For 2 of the 15 available marks, we can implement a solution that is ~\mathcal O((N+M)Q)~. This can be done by explicitly maintaining the number of passengers at every station. When a survey happens, we can loop over the desired stations and sum the passenger counts at those stations. To operate a line, we can manually shift over all the passengers on a line one slot as necessary.

For 4 of the available marks, we need to leverage the constraint that ~L_i \le L_{i+1}~. This constraint means that every line is a contiguous subarray on ~A~. Because the array is a contiguous subarray, instead of maintaining the explicit count of passengers at every station, we can just maintain a pointer to the first station in the line and move that by one every time a line is operated, making operating a line run in ~\mathcal O(1)~. We also need to optimize surveys down to ~\mathcal O(1)~. Two steps are required here - firstly we compute the total number of passengers in a line, prefix sums on the passenger counts over all lines, and prefix sums on the passenger counts within every line. A survey will entirely contain a contiguous portion of some of the lines, so we can use the first set of prefix sums to compute the passengers that are entirely contained with the survey. There can be at most two lines with a partial count of passengers in the survey - the first line inside the segment and the last line, and we can use the second set of prefix sums to compute the counts.

The next two subtasks that are each worth 3 additional marks - each ask to optimize one of the two possible operations that can be performed over general structures of lines.

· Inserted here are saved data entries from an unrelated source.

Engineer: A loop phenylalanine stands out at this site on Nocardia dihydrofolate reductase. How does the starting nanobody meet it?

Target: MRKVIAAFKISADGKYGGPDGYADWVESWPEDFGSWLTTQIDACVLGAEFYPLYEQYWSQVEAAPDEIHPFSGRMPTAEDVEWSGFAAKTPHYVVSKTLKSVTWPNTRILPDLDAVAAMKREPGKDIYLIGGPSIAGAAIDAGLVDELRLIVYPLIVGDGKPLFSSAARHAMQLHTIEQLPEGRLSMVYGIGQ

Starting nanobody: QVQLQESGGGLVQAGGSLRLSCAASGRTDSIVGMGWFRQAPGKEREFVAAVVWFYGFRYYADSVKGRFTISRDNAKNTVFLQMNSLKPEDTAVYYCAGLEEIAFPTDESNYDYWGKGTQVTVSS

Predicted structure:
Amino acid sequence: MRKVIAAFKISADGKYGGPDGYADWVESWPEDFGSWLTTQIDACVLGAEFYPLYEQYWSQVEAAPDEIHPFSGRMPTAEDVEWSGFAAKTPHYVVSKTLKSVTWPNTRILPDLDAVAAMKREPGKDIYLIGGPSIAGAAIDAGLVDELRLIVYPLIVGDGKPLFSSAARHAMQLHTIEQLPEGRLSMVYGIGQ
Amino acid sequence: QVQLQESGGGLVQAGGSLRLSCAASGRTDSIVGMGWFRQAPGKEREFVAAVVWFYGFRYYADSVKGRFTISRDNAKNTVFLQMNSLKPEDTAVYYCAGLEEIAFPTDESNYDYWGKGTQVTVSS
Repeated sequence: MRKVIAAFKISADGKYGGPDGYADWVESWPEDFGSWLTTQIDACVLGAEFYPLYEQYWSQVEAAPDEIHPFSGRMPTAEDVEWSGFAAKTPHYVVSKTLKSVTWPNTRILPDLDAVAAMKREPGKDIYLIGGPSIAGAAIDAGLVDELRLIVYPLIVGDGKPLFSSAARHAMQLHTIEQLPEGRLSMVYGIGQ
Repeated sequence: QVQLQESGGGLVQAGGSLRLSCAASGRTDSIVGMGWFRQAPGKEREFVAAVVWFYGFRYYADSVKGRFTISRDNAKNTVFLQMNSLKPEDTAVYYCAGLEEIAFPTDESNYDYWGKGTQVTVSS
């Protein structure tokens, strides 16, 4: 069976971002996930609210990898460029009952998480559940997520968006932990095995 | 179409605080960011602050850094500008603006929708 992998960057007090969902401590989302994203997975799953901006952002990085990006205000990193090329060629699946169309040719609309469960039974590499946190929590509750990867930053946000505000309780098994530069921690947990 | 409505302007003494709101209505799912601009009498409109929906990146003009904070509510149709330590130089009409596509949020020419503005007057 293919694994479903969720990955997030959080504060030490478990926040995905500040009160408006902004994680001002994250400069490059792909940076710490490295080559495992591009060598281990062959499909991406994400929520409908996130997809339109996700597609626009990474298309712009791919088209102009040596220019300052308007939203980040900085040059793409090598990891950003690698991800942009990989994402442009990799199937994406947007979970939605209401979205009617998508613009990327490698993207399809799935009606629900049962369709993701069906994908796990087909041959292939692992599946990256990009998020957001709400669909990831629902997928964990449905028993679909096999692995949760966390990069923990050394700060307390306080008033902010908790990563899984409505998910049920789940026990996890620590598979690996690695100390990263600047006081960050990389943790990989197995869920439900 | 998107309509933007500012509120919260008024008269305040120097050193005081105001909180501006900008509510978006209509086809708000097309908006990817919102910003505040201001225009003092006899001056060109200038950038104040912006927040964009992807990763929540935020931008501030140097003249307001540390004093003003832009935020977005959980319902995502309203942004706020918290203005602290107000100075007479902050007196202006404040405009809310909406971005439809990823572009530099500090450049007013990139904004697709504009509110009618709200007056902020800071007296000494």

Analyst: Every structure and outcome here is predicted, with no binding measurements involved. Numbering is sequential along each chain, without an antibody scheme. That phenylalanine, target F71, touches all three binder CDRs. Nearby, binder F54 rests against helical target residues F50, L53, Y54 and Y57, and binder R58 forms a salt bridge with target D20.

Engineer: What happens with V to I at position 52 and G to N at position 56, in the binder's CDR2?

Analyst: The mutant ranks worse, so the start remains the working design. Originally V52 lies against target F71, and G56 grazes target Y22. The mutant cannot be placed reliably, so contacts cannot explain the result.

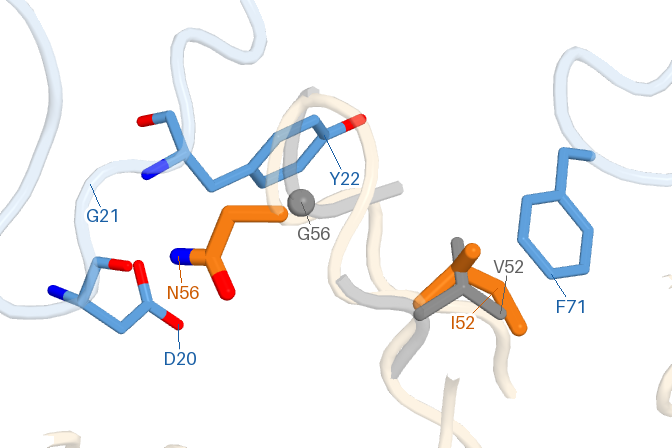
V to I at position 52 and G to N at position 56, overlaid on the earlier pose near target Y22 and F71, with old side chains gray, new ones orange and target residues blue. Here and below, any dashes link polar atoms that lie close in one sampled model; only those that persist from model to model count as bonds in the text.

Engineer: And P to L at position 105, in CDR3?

In the first one, we have that ~M \le 200~. This means that we need operating a line to be fast, and computing surveys can be slower. To do this, we use the same track in the second subtask to maintain a pointer to the index in ~A~ which maps to the passenger count of the first station on that line, for each line. We also compute prefix sums over the passenger counts within every line. When we run a line, we shift the pointer, which runs in ~\mathcal O(1)~. When we run a survey, for every line we can binary search for the stations which are contained within the survey, and then use the prefix sums along with the pointer to compute the exact passenger counts within that line. This makes surveys run in ~\mathcal O(M \log N)~.

In the second one, we have that a line will have at most 200 trains. This means that operating a line can be slow, but computing surveys must be faster. If we maintain a binary indexed tree on ~A~, an update can be done by simulating the operating of a line directly which is ~\mathcal O(200 \log N)~. A survey is then two query operations on the binary indexed tree, which is ~\mathcal O(\log N)~.

The intended solution combines observations from both the above subtasks. Instead of maintaining a binary indexed tree, we will instead break ~A~ into subarrays of size ~\sqrt{N}~ and explicitly store the sums of all the elements in these subarrays. For each line, we will also store exactly which of these subarrays each station falls into, and specifically for each of these subarrays we'll maintain the first and last station within each subarray. We'll also compute prefix sums on the prefix counts.

When we perform a survey, we iterate over each of these subarrays. If a subarray falls entirely within the survey range, we add the count of that subarray to the survey result. Otherwise, we loop over just the elements of that subarray that fall in the survey range and explicitly add the count for each of those stations to the count. There are at most two buckets that have a partial overlap with the survey range, for ~\mathcal O(\sqrt N)~ elements to manually iterate over. There are ~\mathcal O(\sqrt N)~ buckets that can be completely contained within the survey range, so this means that a survey can be answered in ~\mathcal O(\sqrt N)~.

It remains to be able to handle running a line efficiently. When a line is run, each of the endpoints for a given subarray is shifted by 1. The sums for each subarray also need to be adjusted, but those are just increments and decrements off of the endpoints. There are ~\mathcal O(\sqrt N)~ subarrays that can be affected, so this process also runs in ~\mathcal O(\sqrt N)~.

Due to the complexity of implementation here, it is possible to only get 10/15 marks. There are a few things that can be done to improve the performance of the algorithm - for example, although the subarray size is ~\mathcal O(\sqrt N)~ for the complexity analysis, in practice it helps to make the subarray size smaller than ~\sqrt N~ because looping over subarrays that are completely contained has a low constant factor, but looping over one subarray for just the elements has a higher constant factor.